The proposed system of non-commercial licensing would appear, then, to be based on not one, but two, tests of 'non-commercial' - the exhibitor and the film. The Committee has evaded solving the problems that have worried the Institute and the licensing officer in the past, Perhaps there is no water-tight solution, if not, the Committee might well have adopted the wisest and most satisfactory course by giving the licensing officer discretionary power.
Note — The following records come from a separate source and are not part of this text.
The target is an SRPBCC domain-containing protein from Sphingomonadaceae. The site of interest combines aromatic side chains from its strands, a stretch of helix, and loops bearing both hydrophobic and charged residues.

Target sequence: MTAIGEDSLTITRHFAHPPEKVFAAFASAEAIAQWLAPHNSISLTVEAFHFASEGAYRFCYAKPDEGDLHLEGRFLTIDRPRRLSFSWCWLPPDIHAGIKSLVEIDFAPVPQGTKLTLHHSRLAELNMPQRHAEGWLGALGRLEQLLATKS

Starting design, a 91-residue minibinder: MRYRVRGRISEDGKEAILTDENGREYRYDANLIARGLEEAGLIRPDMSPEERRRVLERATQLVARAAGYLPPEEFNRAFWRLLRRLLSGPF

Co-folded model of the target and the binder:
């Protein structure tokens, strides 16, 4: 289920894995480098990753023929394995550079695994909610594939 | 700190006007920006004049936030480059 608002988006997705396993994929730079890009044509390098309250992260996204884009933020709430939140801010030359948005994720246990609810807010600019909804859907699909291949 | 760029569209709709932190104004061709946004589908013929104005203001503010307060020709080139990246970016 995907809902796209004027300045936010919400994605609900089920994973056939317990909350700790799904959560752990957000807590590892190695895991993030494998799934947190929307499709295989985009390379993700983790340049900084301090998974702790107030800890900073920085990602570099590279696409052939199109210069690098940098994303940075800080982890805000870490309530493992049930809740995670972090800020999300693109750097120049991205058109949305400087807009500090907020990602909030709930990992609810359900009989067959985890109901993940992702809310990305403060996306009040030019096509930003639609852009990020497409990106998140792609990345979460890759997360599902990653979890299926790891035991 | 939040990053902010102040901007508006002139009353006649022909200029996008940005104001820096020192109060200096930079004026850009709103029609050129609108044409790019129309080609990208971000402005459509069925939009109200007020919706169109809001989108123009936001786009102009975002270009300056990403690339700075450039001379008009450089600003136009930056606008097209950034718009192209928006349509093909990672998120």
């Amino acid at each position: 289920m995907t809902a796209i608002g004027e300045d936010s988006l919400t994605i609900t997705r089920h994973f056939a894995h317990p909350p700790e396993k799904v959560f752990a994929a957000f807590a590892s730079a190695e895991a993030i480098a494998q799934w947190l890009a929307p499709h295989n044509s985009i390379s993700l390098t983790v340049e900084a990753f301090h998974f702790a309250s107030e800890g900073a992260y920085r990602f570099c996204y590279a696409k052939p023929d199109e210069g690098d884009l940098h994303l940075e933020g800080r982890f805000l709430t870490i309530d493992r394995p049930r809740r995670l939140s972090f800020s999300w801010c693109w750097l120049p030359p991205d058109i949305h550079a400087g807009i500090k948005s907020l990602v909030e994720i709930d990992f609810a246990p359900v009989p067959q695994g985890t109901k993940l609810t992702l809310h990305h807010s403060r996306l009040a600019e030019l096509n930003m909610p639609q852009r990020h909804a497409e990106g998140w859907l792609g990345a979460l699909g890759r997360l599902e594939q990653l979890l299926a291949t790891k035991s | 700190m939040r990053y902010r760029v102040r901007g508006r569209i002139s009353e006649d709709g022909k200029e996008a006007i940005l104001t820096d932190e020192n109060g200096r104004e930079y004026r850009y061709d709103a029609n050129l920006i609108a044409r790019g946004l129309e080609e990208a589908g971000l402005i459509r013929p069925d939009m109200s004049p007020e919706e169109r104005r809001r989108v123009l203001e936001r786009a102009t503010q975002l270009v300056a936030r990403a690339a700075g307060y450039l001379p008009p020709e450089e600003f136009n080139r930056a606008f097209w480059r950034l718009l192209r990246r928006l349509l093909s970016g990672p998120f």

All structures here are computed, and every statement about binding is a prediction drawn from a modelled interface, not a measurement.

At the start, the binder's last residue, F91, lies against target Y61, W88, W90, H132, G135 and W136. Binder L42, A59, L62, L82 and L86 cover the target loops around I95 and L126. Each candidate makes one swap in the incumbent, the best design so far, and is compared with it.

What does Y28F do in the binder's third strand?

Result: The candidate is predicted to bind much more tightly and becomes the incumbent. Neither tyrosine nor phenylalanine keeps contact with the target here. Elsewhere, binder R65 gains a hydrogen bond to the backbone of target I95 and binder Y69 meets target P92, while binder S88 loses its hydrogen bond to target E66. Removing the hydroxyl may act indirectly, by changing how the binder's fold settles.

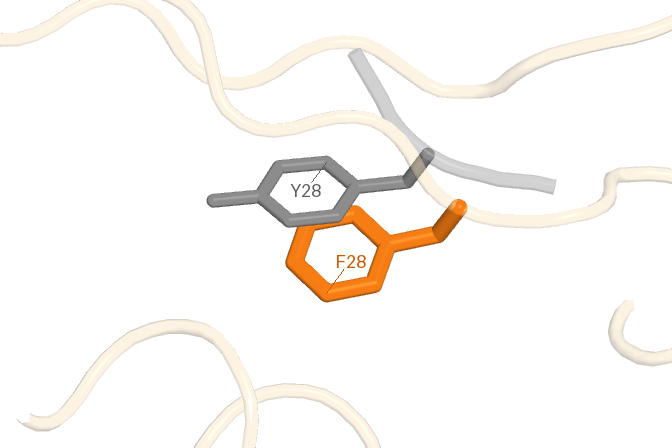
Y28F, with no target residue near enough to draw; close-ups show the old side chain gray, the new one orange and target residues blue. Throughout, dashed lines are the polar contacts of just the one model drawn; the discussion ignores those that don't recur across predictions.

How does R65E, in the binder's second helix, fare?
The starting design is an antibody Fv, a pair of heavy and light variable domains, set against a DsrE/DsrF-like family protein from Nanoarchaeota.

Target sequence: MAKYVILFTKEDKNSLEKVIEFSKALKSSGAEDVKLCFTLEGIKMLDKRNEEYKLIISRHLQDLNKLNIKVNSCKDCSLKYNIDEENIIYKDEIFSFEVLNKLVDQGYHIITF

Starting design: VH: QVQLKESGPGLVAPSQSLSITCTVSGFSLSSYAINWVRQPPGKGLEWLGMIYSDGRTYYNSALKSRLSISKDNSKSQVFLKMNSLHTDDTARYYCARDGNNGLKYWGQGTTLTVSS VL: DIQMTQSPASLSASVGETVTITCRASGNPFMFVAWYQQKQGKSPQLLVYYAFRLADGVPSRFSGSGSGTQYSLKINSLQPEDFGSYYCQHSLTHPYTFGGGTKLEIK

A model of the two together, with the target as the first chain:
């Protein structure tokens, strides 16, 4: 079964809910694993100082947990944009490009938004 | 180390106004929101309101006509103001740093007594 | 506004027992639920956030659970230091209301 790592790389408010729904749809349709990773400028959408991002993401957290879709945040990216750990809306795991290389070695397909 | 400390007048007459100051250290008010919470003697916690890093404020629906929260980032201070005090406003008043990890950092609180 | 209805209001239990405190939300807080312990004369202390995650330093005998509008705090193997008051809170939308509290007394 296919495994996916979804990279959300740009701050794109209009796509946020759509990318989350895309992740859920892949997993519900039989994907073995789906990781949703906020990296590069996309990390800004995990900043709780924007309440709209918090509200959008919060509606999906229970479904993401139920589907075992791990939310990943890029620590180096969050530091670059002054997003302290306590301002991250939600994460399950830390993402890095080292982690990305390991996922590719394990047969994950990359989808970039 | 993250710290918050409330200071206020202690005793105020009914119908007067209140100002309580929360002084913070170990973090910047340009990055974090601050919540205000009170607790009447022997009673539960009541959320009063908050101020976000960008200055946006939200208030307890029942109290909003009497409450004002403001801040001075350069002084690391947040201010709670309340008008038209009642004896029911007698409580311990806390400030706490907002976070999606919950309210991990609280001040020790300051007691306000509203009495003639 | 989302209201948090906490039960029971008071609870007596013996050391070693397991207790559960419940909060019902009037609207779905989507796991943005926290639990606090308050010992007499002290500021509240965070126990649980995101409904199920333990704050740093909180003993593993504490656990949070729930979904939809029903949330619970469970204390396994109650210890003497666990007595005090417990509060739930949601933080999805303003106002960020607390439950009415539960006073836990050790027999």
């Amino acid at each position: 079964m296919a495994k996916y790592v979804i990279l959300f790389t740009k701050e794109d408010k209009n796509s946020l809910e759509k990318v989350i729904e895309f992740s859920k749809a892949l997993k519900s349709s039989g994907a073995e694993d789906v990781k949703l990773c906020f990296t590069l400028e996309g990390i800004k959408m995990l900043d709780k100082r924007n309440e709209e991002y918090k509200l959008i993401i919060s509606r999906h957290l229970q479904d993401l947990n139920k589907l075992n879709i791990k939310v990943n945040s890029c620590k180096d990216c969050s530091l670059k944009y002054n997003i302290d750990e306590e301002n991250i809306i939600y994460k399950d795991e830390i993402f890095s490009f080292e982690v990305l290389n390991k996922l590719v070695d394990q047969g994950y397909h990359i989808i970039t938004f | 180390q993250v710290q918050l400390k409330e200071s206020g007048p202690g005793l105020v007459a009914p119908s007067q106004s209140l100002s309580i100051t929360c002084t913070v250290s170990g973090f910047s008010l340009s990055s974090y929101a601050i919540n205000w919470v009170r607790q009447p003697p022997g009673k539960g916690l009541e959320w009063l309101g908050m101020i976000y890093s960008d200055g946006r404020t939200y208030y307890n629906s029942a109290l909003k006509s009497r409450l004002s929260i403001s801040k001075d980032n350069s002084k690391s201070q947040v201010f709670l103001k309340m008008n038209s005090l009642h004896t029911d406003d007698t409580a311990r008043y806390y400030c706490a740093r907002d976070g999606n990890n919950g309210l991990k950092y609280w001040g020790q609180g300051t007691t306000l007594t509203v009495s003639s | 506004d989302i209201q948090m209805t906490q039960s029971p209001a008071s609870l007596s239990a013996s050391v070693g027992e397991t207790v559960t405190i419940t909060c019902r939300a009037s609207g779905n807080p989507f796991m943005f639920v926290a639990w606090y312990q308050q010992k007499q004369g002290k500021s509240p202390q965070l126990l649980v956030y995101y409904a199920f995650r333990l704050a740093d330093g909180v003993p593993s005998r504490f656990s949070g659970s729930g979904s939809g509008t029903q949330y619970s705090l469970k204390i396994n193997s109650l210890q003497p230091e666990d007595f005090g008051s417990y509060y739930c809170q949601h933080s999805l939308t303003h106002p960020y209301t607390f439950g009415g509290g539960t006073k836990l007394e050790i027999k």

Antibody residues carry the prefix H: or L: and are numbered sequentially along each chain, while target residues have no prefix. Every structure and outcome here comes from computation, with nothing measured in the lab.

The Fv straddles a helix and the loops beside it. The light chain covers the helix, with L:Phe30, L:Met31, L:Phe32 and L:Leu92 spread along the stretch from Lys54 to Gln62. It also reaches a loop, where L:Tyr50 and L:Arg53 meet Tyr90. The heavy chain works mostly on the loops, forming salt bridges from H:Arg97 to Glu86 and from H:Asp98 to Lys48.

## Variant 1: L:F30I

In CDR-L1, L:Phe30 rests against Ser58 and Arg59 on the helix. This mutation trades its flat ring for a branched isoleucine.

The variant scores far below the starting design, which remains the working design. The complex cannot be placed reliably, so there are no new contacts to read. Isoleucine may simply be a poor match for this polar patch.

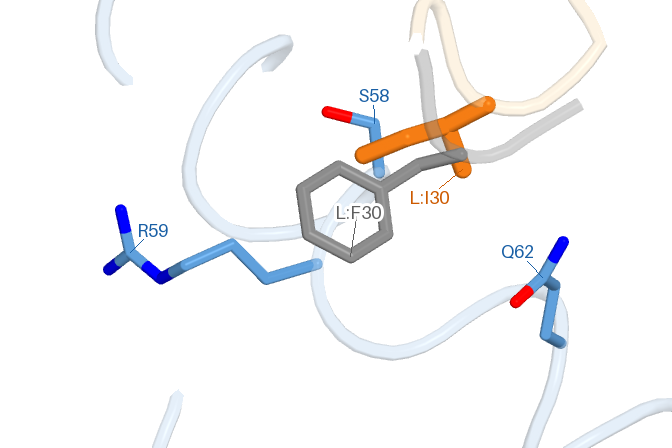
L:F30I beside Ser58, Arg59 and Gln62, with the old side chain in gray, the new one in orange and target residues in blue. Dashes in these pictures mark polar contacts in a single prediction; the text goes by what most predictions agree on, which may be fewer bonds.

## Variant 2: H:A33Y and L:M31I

The licensing officer is empowered to protect the industry against 'unfair competition', and his discretion will decide what is 'unfair'. Though the Institute's request to secure non-commercial recognition for film societies that might screen first-release feature films of an unusual nature was not granted, yet, as the Committee's good-will towards the aims of the Institute and the film societies was made quite clear, it is unlikely that the licensing officer will make unfavourable decisions about particular films.


The recommendations of the Committee on the 'encouragement of the best films generally' were, as might have been expected, brief
and unoriginal. 'It is not possible,' the Report reads, 'to make specific recommendations regarding the normal commercial channels of
exhibition. Under commercial exhibition the earning-capacity of particular films - the box-office test - must be the deciding factor as to what type of film is shown, in what numbers, for what duration and in what cinemas. Up to the present, though many of them have been highly commended by overseas critics, even the best continental films have, with few exceptions achieved little or no popularity here, and it is clearly impossible to force public taste in such matters. If encouragement to the exhibition of better films is to be given, it must come mainly through the development of public taste and appreciation.'


How did  the Committee think this could be done? 'In bringing about such development, the film societies, library fiIm groups, and
other channels of non-commercial exhibition of sub-standard film ... though small in numbers, appear to be growing in influence. The co-ordinating body, which represents most of such groups, is the New Zealand Film Institute, the counterpart in New Zealand of similar bodies in Britain, Australia, Canada, United States of America and elsewhere. The British Film Institute receives a substantial Government grant in furtherance of its work, and it is reccommended that the New Zealand Film Institute, working in the field of adult education, should be given every possible encouragement."


Let's hope a pot of gold lies hidden behind this recommendation.